Foreign inflows into Canadian markets hit post-2022 high

Pension and benefit investors pivot toward home-market bonds and equities

Foreign inflows into Canadian markets hit post-2022 high

Foreign investors sent a clear signal in October: Canada is back in favour.

Net inflows into Canadian securities hit $58.2bn, the strongest since March 2022, according to Statistics Canada. 

Foreign investors bought $46.6bn of Canadian securities in October, led by $38.6bn in bonds and $12.6bn in equities. 

Within fixed income, non-residents focused on private corporate bonds (+$17.8bn), largely new US dollar issues, and federal government bonds (+$16.2bn), while trimming $4.6bn in Canadian money market instruments, mainly private corporate paper.  

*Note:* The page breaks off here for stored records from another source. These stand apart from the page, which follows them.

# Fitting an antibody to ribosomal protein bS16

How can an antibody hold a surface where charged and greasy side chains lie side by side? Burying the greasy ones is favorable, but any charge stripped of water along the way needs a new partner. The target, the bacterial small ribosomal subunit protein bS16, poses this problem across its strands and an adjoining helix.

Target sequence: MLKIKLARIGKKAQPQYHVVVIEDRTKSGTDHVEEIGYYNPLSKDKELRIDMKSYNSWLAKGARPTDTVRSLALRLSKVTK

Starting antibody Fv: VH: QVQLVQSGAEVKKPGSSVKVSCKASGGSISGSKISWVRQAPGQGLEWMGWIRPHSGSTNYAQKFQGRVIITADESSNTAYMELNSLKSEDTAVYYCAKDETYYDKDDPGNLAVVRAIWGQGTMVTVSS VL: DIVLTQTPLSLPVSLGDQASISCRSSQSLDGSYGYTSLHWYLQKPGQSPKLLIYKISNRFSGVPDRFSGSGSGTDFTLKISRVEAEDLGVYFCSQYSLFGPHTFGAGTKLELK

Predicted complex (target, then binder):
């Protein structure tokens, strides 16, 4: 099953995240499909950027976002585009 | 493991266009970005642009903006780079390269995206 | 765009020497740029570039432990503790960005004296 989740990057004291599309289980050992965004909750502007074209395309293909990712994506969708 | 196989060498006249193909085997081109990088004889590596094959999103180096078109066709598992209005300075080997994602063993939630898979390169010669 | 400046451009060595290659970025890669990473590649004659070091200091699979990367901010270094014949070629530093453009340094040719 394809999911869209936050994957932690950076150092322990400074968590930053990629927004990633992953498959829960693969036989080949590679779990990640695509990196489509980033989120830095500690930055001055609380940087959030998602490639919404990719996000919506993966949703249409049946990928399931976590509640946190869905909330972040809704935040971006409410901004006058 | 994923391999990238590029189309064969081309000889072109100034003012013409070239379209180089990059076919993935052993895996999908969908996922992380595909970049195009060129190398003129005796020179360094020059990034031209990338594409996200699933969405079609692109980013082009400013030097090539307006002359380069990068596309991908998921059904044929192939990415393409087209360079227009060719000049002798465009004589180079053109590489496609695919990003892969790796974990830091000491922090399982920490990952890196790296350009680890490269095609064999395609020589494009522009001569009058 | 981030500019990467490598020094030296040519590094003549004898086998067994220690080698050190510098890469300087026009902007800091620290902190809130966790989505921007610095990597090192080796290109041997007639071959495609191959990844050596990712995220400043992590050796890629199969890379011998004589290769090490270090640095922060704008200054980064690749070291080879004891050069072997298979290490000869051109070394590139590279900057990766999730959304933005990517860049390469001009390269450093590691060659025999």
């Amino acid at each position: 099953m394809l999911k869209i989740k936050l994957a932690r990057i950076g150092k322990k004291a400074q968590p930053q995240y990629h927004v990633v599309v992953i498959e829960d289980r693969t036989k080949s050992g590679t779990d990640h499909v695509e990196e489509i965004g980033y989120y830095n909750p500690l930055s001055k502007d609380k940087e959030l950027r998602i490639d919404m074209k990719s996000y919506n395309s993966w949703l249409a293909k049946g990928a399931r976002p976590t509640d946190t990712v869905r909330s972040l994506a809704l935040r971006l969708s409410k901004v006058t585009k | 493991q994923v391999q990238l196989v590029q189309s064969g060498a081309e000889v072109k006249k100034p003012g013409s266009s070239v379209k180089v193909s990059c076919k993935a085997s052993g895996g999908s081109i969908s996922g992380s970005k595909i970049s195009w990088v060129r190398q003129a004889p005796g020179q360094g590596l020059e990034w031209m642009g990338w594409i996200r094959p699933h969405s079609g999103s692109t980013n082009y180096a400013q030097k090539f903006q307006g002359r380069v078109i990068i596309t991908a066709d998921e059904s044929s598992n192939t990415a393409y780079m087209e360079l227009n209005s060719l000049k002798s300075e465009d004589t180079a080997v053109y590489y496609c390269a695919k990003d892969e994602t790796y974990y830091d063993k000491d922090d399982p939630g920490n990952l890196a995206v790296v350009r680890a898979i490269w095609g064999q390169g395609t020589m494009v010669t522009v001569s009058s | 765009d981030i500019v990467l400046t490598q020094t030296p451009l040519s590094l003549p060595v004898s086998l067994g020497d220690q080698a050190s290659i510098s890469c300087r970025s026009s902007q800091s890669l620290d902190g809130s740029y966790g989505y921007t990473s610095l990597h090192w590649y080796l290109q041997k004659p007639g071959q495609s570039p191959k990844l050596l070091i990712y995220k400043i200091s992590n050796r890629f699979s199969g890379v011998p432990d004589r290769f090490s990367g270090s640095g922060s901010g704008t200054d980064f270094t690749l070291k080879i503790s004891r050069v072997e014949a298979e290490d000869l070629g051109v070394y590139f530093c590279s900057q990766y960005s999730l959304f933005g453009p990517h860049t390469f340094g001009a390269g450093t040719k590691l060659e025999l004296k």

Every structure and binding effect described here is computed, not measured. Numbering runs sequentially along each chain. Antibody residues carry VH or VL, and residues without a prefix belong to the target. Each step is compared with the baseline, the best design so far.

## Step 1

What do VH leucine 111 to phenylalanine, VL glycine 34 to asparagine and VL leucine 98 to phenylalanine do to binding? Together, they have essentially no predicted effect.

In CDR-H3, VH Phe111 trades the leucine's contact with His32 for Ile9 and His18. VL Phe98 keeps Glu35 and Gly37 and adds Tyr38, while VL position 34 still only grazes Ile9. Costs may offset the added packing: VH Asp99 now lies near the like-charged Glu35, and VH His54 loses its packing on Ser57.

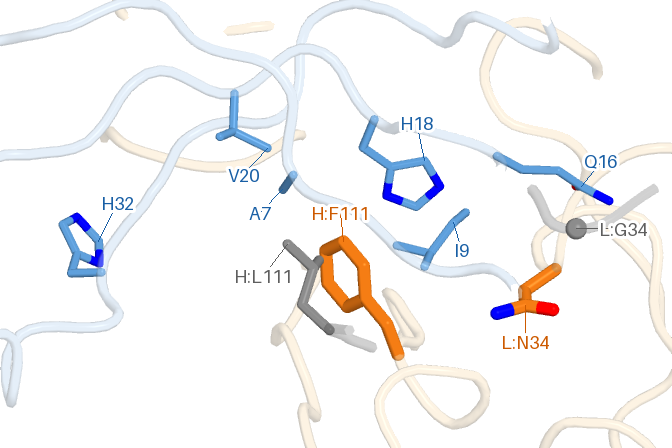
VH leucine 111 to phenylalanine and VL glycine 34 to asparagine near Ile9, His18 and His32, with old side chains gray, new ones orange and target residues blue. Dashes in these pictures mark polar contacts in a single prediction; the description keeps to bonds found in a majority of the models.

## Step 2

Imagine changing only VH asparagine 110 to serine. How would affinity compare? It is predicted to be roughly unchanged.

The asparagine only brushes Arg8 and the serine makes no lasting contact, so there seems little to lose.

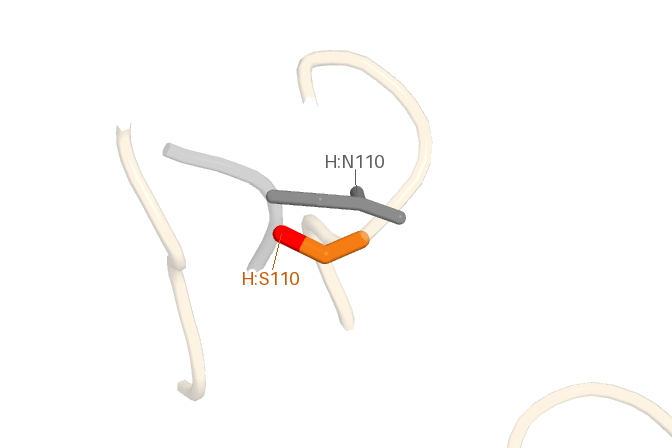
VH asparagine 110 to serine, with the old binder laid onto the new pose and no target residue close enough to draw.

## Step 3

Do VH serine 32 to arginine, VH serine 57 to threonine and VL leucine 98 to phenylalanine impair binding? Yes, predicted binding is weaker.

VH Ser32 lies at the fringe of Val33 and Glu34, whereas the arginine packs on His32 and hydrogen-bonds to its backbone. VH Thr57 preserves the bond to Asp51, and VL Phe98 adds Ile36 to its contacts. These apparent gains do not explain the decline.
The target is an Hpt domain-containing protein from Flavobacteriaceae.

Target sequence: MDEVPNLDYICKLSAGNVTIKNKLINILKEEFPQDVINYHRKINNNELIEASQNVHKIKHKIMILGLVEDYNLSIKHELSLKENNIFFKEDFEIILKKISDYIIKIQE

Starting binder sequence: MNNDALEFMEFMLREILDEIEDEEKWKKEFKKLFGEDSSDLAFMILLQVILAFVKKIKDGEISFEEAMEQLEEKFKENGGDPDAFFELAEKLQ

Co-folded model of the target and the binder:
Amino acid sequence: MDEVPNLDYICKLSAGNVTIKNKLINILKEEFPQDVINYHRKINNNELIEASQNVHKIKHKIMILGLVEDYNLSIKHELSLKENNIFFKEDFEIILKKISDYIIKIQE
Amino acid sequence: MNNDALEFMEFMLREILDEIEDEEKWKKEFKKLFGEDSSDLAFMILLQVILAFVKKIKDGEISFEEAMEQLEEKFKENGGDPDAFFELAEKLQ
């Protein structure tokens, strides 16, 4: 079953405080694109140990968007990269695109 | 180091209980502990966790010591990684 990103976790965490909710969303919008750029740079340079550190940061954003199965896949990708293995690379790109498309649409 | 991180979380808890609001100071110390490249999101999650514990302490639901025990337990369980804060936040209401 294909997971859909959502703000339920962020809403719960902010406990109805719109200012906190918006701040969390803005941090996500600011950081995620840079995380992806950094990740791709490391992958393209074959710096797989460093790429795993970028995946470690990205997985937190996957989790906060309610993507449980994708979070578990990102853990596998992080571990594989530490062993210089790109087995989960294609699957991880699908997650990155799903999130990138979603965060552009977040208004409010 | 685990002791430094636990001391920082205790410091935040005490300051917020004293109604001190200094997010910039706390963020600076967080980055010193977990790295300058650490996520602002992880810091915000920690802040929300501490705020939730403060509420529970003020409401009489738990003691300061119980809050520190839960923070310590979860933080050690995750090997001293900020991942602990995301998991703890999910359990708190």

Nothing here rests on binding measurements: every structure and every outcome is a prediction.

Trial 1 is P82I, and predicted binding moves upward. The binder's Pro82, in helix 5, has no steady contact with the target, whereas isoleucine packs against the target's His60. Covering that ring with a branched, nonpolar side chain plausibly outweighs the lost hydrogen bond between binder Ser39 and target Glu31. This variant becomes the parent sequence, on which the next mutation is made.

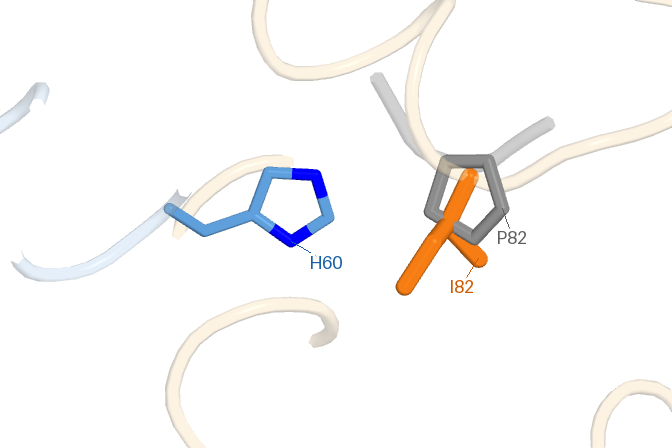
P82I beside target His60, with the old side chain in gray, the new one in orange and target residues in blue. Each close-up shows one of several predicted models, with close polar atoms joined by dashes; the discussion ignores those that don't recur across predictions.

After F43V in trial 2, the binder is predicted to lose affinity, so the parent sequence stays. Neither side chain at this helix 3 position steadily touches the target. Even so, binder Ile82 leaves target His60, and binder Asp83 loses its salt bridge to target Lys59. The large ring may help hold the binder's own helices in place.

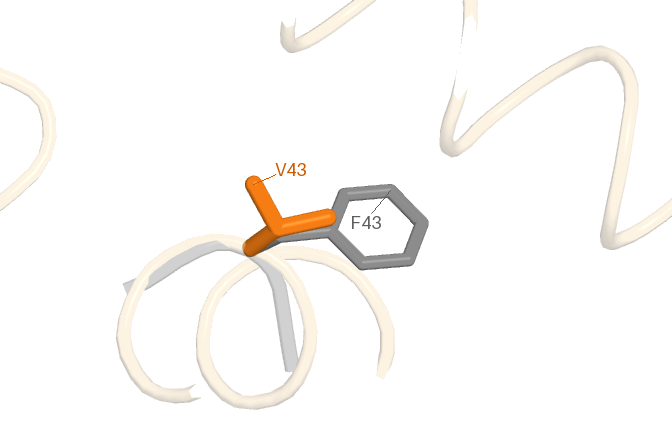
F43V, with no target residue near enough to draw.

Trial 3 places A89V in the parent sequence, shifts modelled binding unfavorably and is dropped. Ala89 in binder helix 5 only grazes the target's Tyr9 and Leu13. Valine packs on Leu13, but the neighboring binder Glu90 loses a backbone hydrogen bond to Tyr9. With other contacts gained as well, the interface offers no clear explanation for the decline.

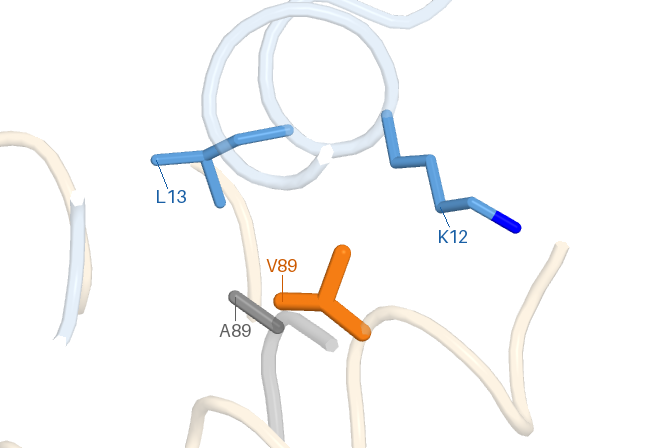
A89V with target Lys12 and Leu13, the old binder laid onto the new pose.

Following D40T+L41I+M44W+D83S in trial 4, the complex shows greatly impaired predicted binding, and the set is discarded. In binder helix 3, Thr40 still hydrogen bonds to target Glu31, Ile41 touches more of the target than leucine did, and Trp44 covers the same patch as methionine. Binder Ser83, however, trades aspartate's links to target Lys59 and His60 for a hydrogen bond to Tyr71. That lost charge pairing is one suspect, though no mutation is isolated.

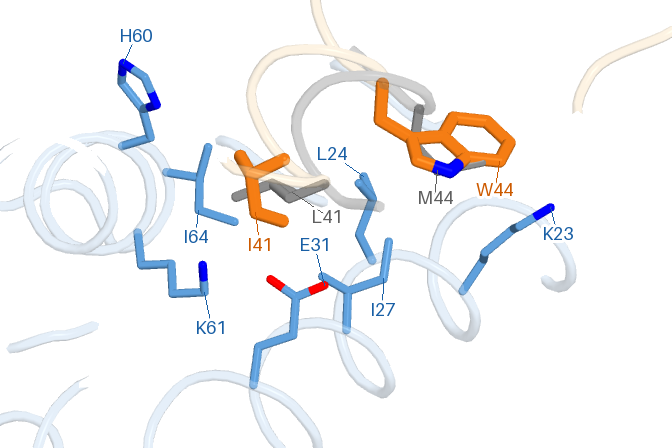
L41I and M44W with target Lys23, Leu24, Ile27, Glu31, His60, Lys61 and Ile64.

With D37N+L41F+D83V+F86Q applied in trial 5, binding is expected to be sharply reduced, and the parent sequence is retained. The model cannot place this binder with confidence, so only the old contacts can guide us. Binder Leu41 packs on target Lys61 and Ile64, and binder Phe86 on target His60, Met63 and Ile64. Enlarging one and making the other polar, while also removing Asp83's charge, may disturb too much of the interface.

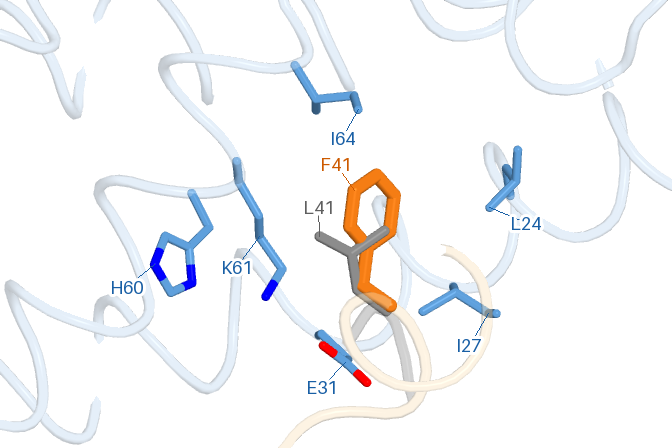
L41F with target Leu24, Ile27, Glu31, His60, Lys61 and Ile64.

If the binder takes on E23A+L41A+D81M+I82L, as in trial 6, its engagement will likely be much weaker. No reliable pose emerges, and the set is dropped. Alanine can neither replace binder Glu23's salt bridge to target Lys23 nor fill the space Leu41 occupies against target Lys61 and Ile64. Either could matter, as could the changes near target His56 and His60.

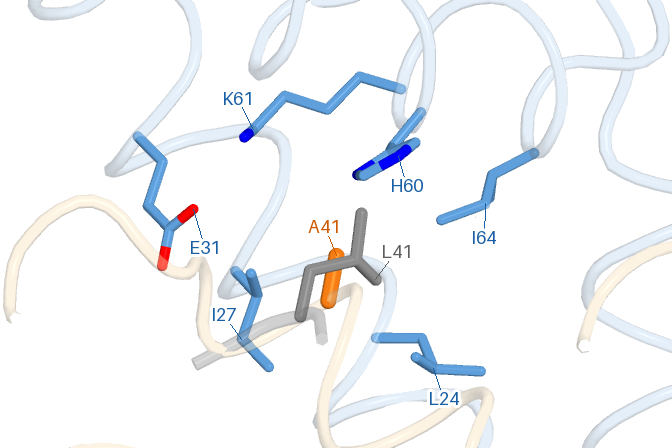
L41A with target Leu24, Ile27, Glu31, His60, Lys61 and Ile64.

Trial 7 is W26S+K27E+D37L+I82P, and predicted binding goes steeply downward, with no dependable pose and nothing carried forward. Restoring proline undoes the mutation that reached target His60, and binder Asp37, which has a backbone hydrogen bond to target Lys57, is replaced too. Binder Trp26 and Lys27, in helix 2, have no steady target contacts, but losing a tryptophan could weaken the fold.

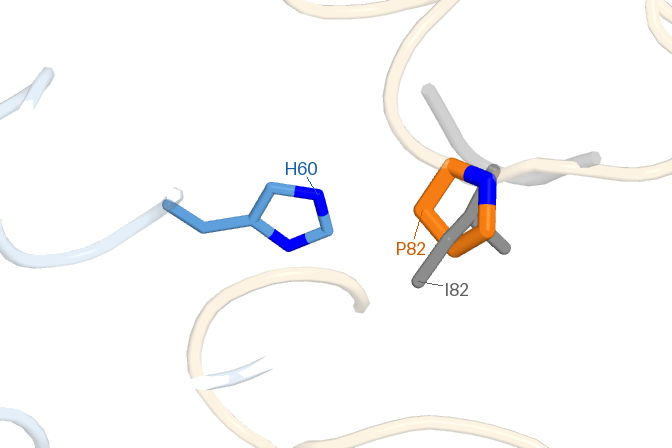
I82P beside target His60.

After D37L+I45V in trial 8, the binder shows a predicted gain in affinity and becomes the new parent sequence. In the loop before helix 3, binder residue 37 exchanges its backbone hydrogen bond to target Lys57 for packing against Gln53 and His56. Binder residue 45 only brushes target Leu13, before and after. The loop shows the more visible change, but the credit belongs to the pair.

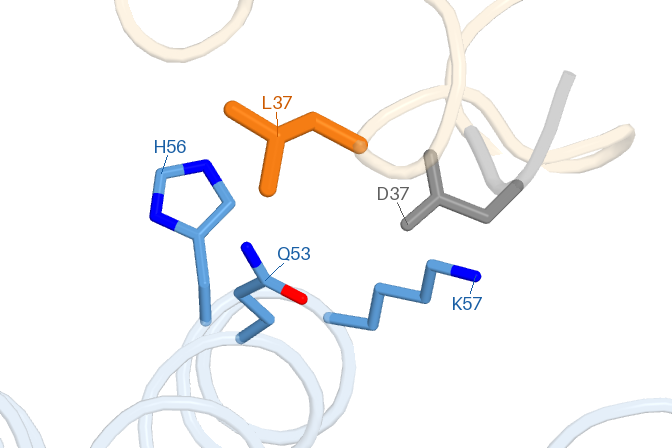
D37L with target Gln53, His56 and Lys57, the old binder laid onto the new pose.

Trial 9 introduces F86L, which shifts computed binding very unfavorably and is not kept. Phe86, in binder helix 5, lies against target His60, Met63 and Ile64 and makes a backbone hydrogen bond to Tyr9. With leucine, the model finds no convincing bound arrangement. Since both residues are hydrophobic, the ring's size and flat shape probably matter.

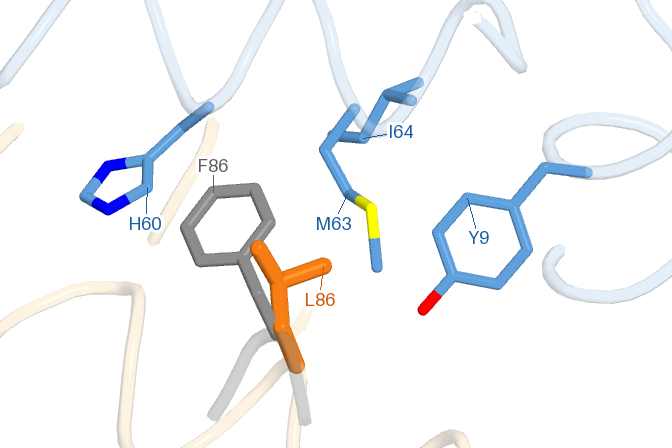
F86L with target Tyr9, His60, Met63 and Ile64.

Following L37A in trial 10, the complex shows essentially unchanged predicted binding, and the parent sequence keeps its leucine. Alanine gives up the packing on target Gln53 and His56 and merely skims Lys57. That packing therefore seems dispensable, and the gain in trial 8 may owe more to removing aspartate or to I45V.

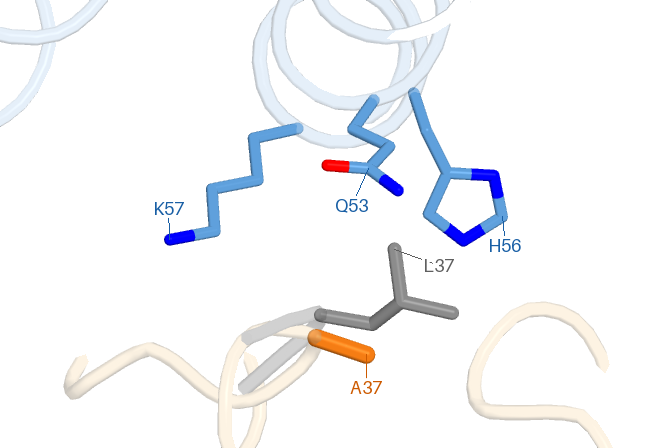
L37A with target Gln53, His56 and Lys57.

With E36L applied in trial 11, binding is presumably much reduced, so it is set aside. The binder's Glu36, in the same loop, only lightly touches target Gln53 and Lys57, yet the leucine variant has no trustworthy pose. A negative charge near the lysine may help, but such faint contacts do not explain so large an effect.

The shift came as the Bank of Canada cut its policy rate by 0.25 percentage points to 2.25 percent in October. 

Equity flows also tilted toward Canada.  

Foreign investors increased their holdings of Canadian shares by $12.6bn, the highest since September 2024, with buying concentrated in energy and mining (+$7.4bn) and finance and insurance (+$4.0bn). 

By the end of October, the S&P/TSX composite index was up 0.8 percent from the end of September. 

On the other side of the ledger, Canadian investors reduced their exposure to foreign securities by $11.6bn in October, the first net divestment since January 2025 and the largest since January 2023, Statistics Canada said.  

The pullback followed eight straight months of net buying totalling $118.3bn and centred on US assets: Canadians sold $6.1bn in foreign shares (including $6.6bn in US equities, partly offset by $0.4bn in non-US shares) and recorded a $5.4bn net divestment in foreign debt, mainly US government bonds (-$6.9bn) alongside a modest $0.6bn increase in US government paper holdings. 

Further down the market-cap spectrum, trading in Canadian Securities Exchange (CSE) names remained active, with 1.3bn shares trading and $507m in value in November, while CSE issuers completed 101 financings raising $172m, according to a TMX press release.  

The CSE noted continued investor interest supported by near-record gold prices and highlighted four new listings in mining, sustainability-focused crypto, data-capture technology and biotech.